Ali Aloui souligne que les principales espèces qui composent l’écosystème forestier ont su s’adapter à ces phénomènes extrêmes. Ainsi, les espèces qui occupent le plus d’espaces sont le pin d’Alep (Zgougou) avec 360.000 hectares. « Il a été prouvé que le pin d’Alep dispose d’une adaptation importante face aux feux de forêts. Le pin d’Alep brûle très vite mais il produit beaucoup de fruits, ce qui lui permet de se régénérer très vite après un incendie grâce à la dissémination de ses fruits dans les cendres », indique l’expert.

Le chêne-liège peuple également en masse les forêts tunisiennes. Son aire de répartition est située principalement dans le territoire de la Kroumirie et les Mogods. Ce territoire s’étend de l’extrémité nord-ouest de la Tunisie (région de Ghardiamou à Jendouba), et se prolonge jusqu’à la région de Sajnen à Bizerte. « Son écorce liégeuse le protège des incendies. L’écorce brûle mais pas l’arbre en lui même. Et même si le chêne-liège est frappé par un incendie très fort, sa souche très robuste lui permet de repousser très rapidement »,  dit-il.

L’aménagement des forêts

En Tunisie, il existe des forêts aménagées et d’autres non aménagées.
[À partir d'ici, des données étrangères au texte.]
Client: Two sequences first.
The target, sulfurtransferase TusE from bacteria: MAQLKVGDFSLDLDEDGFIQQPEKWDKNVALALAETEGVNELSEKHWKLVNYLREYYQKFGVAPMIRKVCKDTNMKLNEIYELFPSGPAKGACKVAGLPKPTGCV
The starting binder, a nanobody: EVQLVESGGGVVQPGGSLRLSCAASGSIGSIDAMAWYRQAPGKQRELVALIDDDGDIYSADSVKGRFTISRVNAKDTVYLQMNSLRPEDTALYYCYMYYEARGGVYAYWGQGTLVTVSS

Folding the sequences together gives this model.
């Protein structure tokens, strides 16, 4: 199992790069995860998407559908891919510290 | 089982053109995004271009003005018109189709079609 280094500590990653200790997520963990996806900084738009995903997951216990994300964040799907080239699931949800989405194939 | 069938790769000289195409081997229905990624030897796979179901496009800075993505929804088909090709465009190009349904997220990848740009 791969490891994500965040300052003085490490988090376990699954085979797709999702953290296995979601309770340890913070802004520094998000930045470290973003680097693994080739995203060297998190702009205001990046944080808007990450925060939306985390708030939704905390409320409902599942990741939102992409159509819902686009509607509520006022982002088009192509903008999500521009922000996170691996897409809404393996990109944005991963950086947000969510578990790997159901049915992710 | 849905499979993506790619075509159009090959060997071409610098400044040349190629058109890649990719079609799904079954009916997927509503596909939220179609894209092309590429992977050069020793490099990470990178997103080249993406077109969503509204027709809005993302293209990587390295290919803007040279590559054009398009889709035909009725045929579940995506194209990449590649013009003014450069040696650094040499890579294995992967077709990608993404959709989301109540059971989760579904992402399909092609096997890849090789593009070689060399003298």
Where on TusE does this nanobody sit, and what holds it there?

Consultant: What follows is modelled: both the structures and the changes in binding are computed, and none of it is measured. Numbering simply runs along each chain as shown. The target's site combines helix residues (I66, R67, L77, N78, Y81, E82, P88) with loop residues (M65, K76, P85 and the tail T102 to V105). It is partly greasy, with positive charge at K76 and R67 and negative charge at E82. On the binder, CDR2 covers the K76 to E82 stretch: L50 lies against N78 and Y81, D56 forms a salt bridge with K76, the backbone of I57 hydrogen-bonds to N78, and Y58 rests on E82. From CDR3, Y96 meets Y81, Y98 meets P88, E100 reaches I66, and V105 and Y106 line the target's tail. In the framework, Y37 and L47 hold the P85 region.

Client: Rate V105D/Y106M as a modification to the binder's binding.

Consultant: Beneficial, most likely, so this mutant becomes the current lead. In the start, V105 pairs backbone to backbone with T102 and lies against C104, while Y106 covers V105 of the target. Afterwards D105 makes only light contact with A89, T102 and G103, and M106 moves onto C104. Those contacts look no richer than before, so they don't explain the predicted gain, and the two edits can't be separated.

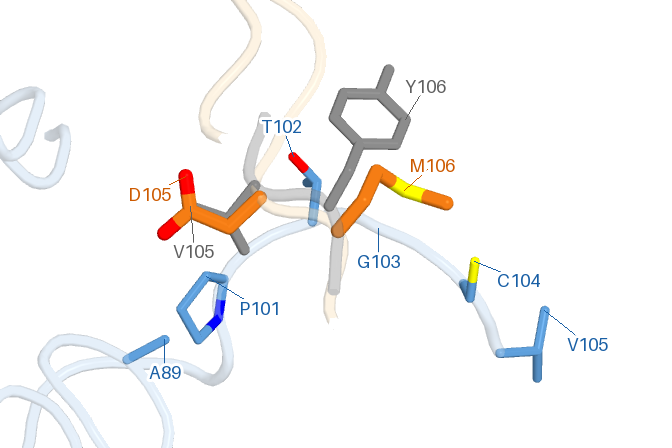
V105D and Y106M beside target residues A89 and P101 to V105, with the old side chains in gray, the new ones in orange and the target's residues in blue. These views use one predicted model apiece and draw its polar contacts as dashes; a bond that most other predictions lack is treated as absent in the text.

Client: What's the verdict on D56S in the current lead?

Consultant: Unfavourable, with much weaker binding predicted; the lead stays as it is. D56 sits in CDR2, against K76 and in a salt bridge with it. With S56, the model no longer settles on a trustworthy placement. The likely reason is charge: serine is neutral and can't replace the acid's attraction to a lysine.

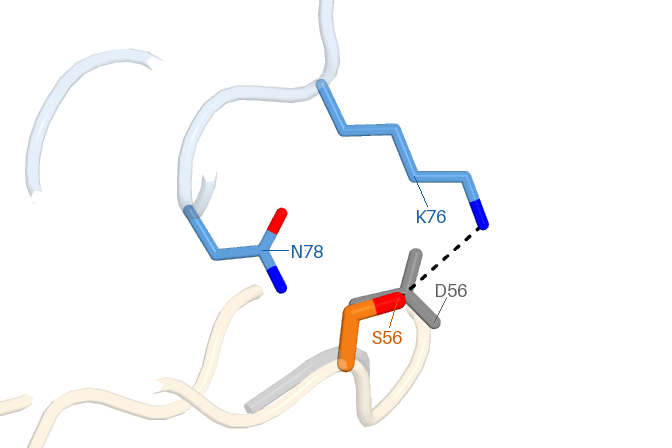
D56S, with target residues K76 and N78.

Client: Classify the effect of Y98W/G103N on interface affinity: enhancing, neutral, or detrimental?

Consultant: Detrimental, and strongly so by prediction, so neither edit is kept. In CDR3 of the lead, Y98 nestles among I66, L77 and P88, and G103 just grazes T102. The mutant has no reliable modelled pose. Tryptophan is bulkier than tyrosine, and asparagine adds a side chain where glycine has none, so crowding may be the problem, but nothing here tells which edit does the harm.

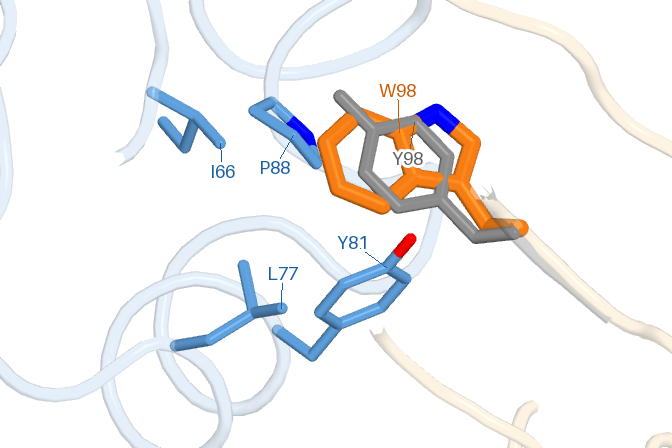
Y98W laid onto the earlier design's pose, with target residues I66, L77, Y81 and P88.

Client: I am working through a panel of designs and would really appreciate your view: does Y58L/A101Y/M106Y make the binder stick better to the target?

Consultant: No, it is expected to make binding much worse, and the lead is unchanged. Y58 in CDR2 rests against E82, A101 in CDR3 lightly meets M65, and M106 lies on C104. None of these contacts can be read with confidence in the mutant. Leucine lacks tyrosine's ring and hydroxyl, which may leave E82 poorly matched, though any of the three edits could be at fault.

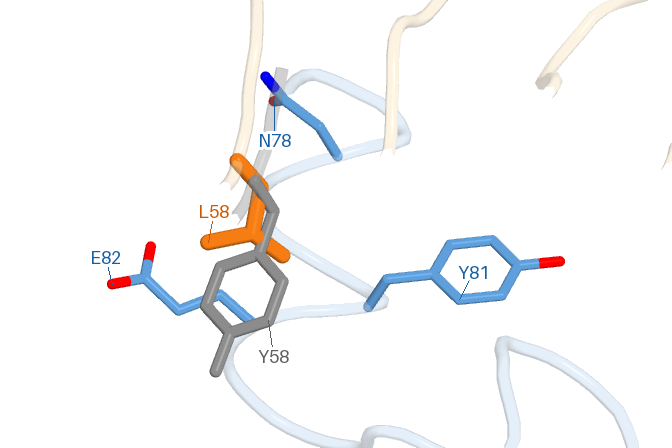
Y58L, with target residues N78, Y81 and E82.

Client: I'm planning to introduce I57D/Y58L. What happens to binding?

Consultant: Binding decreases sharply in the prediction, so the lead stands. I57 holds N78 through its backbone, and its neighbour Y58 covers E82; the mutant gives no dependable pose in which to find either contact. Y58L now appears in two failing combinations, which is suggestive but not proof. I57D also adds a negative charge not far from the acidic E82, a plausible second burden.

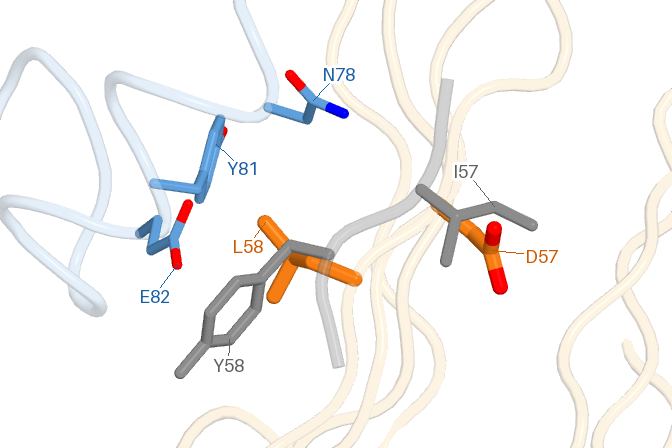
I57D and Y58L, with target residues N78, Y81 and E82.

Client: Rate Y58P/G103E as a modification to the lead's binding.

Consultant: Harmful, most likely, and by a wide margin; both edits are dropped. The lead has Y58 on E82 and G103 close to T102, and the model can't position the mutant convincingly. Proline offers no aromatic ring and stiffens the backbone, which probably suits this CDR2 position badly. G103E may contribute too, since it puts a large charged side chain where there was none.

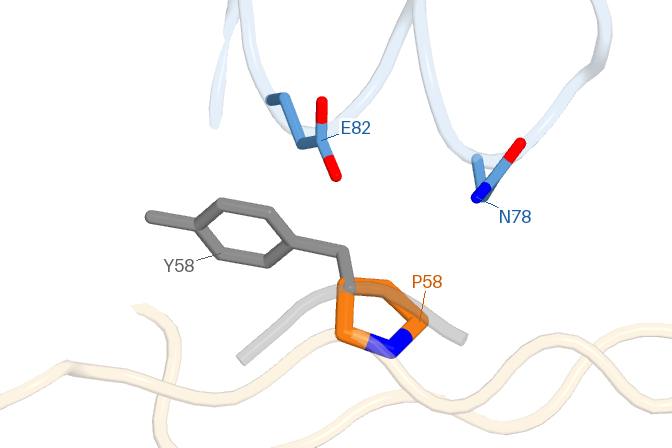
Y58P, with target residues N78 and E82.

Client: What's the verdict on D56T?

Les forêts non aménagées sont celles dans lesquelles il n’y a eu aucune intervention humaine, où les sentiers n’existent pas et dans lesquelles il est difficile de pénétrer.

Les forêts aménagées sont pensées, quant à elle, à travers des plans d’aménagement pouvant s’étendre sur des périodes de 20 ans. « Quand on les aménage, on y prévoit des grandes ouvertures, des pares-feu semblables à des tranchées. Il a été prouvé que ces aménagements ont permis de faire baisser sensiblement le nombre de feu de forêts », analyse Aloui.

Enfin, en ce qui concerne la résilience des forêts, l’expert nous dit qu’elle peut se regénèrer très vite. Cela commence par les petits buissons et les maquis qui apparaissent dès les 5 premières années. Une jeune forêt peut apparaître au bout de seulement 15 ans.

« Parfois, les incendies sont positifs pour la nature. C’est comme un médicament. Une vielle forêt a besoin de jeunes arbres pour se régénérer », conclut-il.